Прежде чем ответить на вопрос матери, Мэри спросила, где слуги. У ее родителей служили двое: Абигейл Гезерс и Ханна Доу. Девушки приехали вместе в позапрошлом году, но были совершенно непохожи. Абигейл было восемнадцать, она была высокой, стройной, болтушкой, которая, скорее всего, в ближайшее время найдет себе жениха в своем окружении; Ханне было семнадцать, невысокая, застенчивая, она панически боялась мужчин. Способности Абигейл вовсю проявлялись на кухне: так, она изобрела сочетание специй для тушеной тыквы — рецепт, которым Мэри поделилась с Ребеккой Купер.
— Они на заднем дворе. Мэри доит корову, а Ханна возится со свиньями, — ответила мать. — Можешь спокойно рассказывать.
Мэри глубоко вздохнула и ответила:
— Муж взял одну из вилок, которые ты принесла в наш дом, и попытался пригвоздить мою руку к столу.
— Что?
— И он бил меня, мама. Я никому не говорила до этого момента. Но больше не могу жить с ним. Я не могу жить с человеком, который направил зубья Дьявола на свою жену.
— Синяк у тебя на лице…
— Да. Тот синяк. И другие.
Они сели за стол на кухне, и Присцилла Берден пристально осмотрела руку дочери.
— Давай смажем ее вином. Потом сделаем припарку. Со вчерашнего ужина у нас остался пепел в очаге и немного жира.
— Мне кажется, кость сломана.
— Нельзя расколоть руку. По крайней мере, мне это не под силу. Сходим к врачу.
Мэри кивнула.
— Сильно болит? — спросила мать.
— Меньше, чем вчера. Но она мучает меня.
— У меня есть валериана.
— Мама!
Присцилла молчала.
— Я не шутила, когда сказала, что больше не могу жить с Томасом.
Мать встала и взяла с полки оловянную миску. Поставила ее на стол и открыла бутылку красного вина.
— Рана свежая. Может жечь, — предупредила она, кладя руку дочери в миску.
— Я намерена развестись с ним, — продолжила Мэри.

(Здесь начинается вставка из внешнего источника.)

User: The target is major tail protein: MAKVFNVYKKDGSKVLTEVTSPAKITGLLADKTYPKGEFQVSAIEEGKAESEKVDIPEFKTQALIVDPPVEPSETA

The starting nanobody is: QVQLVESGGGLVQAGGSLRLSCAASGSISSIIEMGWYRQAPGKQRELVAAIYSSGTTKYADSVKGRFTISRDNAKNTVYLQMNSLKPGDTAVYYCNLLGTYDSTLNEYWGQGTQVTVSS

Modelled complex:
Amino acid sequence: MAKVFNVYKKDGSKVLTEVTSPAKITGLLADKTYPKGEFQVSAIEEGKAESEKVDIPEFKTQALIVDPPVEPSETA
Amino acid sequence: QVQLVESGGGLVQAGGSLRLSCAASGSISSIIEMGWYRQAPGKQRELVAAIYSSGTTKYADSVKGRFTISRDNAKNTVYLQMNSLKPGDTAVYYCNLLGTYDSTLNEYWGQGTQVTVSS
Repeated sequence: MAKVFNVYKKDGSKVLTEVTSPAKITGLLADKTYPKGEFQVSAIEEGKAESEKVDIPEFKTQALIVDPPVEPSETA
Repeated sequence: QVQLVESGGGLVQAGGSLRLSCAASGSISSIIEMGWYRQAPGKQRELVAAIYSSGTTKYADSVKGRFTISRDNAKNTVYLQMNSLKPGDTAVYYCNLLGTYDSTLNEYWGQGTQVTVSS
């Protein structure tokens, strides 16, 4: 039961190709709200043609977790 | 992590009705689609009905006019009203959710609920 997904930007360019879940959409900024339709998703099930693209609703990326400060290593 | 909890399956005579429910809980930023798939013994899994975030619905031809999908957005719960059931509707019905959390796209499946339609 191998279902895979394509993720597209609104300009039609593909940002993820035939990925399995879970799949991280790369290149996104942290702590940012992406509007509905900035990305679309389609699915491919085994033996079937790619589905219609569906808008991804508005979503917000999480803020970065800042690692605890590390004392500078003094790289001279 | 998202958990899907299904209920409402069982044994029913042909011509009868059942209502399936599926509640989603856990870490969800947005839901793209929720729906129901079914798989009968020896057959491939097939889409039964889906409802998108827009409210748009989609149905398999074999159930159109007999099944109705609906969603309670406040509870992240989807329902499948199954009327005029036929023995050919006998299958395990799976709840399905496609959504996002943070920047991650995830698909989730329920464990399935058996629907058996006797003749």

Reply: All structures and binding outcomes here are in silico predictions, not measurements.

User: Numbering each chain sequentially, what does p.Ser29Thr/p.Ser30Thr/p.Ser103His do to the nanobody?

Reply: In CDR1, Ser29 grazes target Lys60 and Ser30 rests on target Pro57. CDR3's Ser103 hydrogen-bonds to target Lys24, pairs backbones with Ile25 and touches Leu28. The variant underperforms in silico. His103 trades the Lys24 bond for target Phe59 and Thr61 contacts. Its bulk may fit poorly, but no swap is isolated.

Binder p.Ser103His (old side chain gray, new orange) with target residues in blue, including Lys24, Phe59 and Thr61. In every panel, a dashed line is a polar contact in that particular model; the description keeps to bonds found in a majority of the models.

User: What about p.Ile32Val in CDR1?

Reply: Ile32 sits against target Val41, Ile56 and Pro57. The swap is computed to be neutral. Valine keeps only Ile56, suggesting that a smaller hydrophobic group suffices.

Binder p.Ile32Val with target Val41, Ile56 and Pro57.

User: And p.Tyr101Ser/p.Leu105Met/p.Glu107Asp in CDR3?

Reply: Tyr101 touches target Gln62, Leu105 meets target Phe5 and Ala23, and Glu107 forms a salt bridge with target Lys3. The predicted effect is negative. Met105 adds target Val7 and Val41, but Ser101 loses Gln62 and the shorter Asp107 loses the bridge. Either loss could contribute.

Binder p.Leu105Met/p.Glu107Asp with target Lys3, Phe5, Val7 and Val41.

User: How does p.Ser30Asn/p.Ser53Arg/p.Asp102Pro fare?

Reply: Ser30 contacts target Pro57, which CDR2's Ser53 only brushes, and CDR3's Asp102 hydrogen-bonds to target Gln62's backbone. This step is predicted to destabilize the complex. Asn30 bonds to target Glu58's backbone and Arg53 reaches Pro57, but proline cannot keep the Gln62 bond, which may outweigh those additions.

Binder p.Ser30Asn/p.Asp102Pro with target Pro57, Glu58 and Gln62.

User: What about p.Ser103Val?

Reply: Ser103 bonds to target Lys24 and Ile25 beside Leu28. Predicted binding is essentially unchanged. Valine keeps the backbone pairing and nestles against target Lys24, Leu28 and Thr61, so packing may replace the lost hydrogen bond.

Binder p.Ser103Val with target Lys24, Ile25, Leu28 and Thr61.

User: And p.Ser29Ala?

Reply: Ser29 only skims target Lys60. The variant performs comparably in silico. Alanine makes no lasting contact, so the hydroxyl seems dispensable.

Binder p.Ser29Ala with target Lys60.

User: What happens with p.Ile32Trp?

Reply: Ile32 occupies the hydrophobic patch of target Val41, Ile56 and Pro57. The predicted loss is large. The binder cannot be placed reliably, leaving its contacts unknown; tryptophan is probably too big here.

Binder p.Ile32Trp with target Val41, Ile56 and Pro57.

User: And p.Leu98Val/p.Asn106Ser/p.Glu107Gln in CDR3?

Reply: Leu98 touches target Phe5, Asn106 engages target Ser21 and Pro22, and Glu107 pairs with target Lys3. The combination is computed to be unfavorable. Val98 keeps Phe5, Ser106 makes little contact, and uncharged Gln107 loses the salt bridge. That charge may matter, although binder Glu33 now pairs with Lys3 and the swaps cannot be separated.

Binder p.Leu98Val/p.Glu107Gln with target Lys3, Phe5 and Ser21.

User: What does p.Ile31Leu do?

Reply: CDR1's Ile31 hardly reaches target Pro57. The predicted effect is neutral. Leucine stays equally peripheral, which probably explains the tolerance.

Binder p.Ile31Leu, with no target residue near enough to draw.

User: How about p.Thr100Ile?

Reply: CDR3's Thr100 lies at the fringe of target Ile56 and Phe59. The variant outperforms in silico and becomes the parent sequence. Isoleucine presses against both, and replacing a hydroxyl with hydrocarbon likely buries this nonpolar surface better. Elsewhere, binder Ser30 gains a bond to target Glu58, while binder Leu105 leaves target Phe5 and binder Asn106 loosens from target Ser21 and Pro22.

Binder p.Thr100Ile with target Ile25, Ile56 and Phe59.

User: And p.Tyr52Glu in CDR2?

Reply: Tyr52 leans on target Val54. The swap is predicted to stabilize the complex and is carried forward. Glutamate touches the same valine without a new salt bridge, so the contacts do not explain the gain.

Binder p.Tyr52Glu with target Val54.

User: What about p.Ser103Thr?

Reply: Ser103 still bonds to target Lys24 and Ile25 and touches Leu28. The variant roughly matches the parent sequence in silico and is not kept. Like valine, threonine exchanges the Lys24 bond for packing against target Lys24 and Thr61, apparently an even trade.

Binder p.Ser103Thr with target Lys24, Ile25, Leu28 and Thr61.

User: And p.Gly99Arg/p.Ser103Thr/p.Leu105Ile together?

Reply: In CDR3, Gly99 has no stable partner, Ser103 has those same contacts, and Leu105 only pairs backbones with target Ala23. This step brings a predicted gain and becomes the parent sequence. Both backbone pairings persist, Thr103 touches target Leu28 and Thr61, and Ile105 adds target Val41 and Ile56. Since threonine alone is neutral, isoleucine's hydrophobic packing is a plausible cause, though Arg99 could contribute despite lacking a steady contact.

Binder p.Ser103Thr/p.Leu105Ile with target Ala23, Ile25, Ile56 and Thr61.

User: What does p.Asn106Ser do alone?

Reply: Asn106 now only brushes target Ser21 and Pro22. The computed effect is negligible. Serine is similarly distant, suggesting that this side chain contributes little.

— Я не знаю законов, голубка.
— Отец знает.
— Но мне известно, что Джоанна Хальселл пыталась развестись с Джорджем Хальселлом, но все еще живет с ним.
— Они священнослужители?
— Нет. Никто из них не служит в церкви. Но я предлагаю тебе хорошо подумать. Господь… — начала было мать, но осеклась, когда ее дочь дернулась от боли, пронзившей ее руку в месте раны от соприкосновения с алкоголем.
Мэри выдохнула и сказала:
— Судить будут магистраты, мама, а не церковные старосты.
— Возможно. Но все равно пойдут слухи.
— Ты предпочтешь, чтобы твою дочь избивало это чудовище или чтобы о ней плохо отзывались клеветники? Хочется верить, что второе.
— Сплетни — все равно что эта рана; их яд расходится медленнее, но в итоге он причиняет не меньше боли.
— Значит, пусть будет так. С этой угрозой я справлюсь. Но жить с ним я больше не вынесу.